Some of the best work on this subject comes from Johns Hopkins sociologist Kathryn Edin. She and her coauthors spent years living in low-income and working class Philadelphia and Camden neighborhoods, where they met and interviewed young parents, white and black. They found that most young people weren’t sad when they learned that they—or their girlfriends—were pregnant; they treated the news with excitement rather than regret.
So have the baby, and raise the baby, they did. But didn’t they know they were consigning their children and themselves to a life of hardship? Didn’t they understand that if they were going to “climb the mountain to college”—or even to a decent-paying job—doing so with a baby in a stroller would make the ascent that much tougher?
What Edin and her co-authors show is that the young women and men see parenthood as a chance to “start over” and to do something good with their lives, as well as to connect deeply with another human being. “In these decaying, inner-city neighborhoods, motherhood is the primary vocation for young women, and those who strive to do it well are often transformed by the process,” she and Maria Kefalas write. Furthermore, “children provide the one relationship poor women believe they can count on to last. Men may disappoint them. Friends may betray them. Even kin may withdraw from them. But they staunchly believe that little can destroy the bond between a mother and child.”
Edin and Timothy Nelson pick up this theme: “Fatherhood offers the opportunity to connect with a child—an unsullied version of oneself—in an intensely meaningful way. But fatherhood is also a tool, almost a magic wand that youth…can use to neutralize the ‘negativity’ that surrounds them as they come of age in chaotic and violence-charged neighborhoods like East Camden.”

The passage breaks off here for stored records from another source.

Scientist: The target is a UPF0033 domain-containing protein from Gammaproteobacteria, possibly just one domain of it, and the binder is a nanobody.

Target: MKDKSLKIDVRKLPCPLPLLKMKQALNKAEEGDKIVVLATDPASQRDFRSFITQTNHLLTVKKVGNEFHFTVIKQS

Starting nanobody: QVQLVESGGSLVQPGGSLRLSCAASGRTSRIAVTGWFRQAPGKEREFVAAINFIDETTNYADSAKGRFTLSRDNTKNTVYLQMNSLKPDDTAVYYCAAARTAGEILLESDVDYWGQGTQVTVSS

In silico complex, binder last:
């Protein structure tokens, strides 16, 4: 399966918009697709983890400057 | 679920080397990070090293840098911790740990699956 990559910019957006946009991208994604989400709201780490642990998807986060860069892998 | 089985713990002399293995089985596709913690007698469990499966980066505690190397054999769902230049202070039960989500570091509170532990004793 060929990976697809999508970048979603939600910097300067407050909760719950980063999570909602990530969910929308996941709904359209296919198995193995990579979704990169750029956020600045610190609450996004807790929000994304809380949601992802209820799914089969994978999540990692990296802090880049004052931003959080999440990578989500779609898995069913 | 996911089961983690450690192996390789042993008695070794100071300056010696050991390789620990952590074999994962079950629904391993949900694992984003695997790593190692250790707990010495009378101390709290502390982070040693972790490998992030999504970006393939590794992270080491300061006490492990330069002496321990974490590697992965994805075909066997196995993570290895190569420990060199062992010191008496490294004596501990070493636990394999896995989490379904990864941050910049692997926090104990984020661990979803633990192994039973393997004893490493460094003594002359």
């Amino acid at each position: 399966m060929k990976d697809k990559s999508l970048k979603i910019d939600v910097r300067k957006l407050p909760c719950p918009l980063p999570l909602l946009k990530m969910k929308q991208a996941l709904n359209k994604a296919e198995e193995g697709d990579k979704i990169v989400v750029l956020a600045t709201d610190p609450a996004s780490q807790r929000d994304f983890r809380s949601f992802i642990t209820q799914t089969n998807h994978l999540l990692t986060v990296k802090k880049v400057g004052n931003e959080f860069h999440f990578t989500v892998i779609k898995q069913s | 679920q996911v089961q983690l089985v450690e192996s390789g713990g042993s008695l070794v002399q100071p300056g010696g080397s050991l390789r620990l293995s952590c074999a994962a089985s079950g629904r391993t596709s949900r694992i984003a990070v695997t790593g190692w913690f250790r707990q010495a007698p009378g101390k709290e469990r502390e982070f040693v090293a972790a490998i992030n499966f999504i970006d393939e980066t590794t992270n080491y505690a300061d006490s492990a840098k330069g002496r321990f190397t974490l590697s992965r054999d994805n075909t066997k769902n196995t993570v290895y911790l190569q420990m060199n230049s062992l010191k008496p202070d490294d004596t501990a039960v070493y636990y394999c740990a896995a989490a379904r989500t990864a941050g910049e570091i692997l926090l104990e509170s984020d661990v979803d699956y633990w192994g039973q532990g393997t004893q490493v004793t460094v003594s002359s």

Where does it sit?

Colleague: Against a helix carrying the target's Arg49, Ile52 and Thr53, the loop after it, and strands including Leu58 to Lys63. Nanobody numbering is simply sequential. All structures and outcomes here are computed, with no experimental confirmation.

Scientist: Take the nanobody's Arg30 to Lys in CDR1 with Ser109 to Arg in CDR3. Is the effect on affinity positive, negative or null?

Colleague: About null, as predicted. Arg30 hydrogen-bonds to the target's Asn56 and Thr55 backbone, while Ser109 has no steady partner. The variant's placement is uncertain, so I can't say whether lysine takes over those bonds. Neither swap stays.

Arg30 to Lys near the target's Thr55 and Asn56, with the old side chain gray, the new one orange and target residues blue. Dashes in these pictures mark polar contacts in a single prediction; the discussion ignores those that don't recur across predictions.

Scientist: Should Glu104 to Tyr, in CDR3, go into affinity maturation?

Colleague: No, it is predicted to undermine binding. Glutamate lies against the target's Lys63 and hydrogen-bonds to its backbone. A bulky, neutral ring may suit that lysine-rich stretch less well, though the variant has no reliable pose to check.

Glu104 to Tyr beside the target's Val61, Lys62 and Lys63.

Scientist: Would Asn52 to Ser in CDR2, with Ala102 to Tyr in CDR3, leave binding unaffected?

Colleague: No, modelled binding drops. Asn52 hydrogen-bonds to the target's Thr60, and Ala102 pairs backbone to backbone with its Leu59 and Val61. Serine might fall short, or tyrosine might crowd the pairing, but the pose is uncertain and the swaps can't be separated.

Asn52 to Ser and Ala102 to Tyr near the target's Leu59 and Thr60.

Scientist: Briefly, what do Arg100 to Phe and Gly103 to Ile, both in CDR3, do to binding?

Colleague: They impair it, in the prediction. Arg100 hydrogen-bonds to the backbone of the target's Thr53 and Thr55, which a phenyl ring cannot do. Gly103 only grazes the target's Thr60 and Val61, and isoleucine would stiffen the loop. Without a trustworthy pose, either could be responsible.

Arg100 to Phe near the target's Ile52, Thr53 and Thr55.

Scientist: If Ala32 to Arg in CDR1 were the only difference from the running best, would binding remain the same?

Unfortunately, and not surprisingly, these hopeful attitudes eventually give way to the grinding reality of daily life. Most of the romantic relationships between the parents fall apart within a few years. The dads desperately want to spend time with their kids, but not with their kids’ mothers—an arrangement that eventually proves untenable. And so another generation of children is raised in poverty, with single mothers doing most of the child care and trying to make ends meet, and fathers having additional babies with other women in a fruitless quest to “start fresh” and “do the right thing.”
What might be done to change this dynamic? Edin (like Sawhill) is a proponent of making low-cost, long-acting birth control available to young people, and there’s good reason to believe that it can reduce unplanned pregnancies significantly. But the most important “intervention,” according to Edin, is hope: a realistic plan for a life trajectory that is more compelling than early motherhood and fatherhood. (William Damon at Stanford University calls this “purpose.”) This means, among other things, having meaningful opportunities for higher education and interesting, decently paid work.
Hope and purpose are why affluent, well-educated young men and women wait until their late twenties or early thirties to have children. For them, having a baby before finishing their educations or launching their careers is something of a catastrophe—a huge wrench in their plans and aspirations. They would risk missing out on all manner of fun and fulfilling experiences—college, international travel, living in a big city, enjoying the single life, climbing the ladder—if they were raising a child.
A key issue is motivation. In particular, how can we motivate young women, and particularly young low-income women, to wait until they are older, educated, employed, and married before they have children? The answer: First, help those young women develop strong prospects for interesting, decently paid careers. And second, give those young women access to “marriageable men”—young men who themselves have strong career prospects.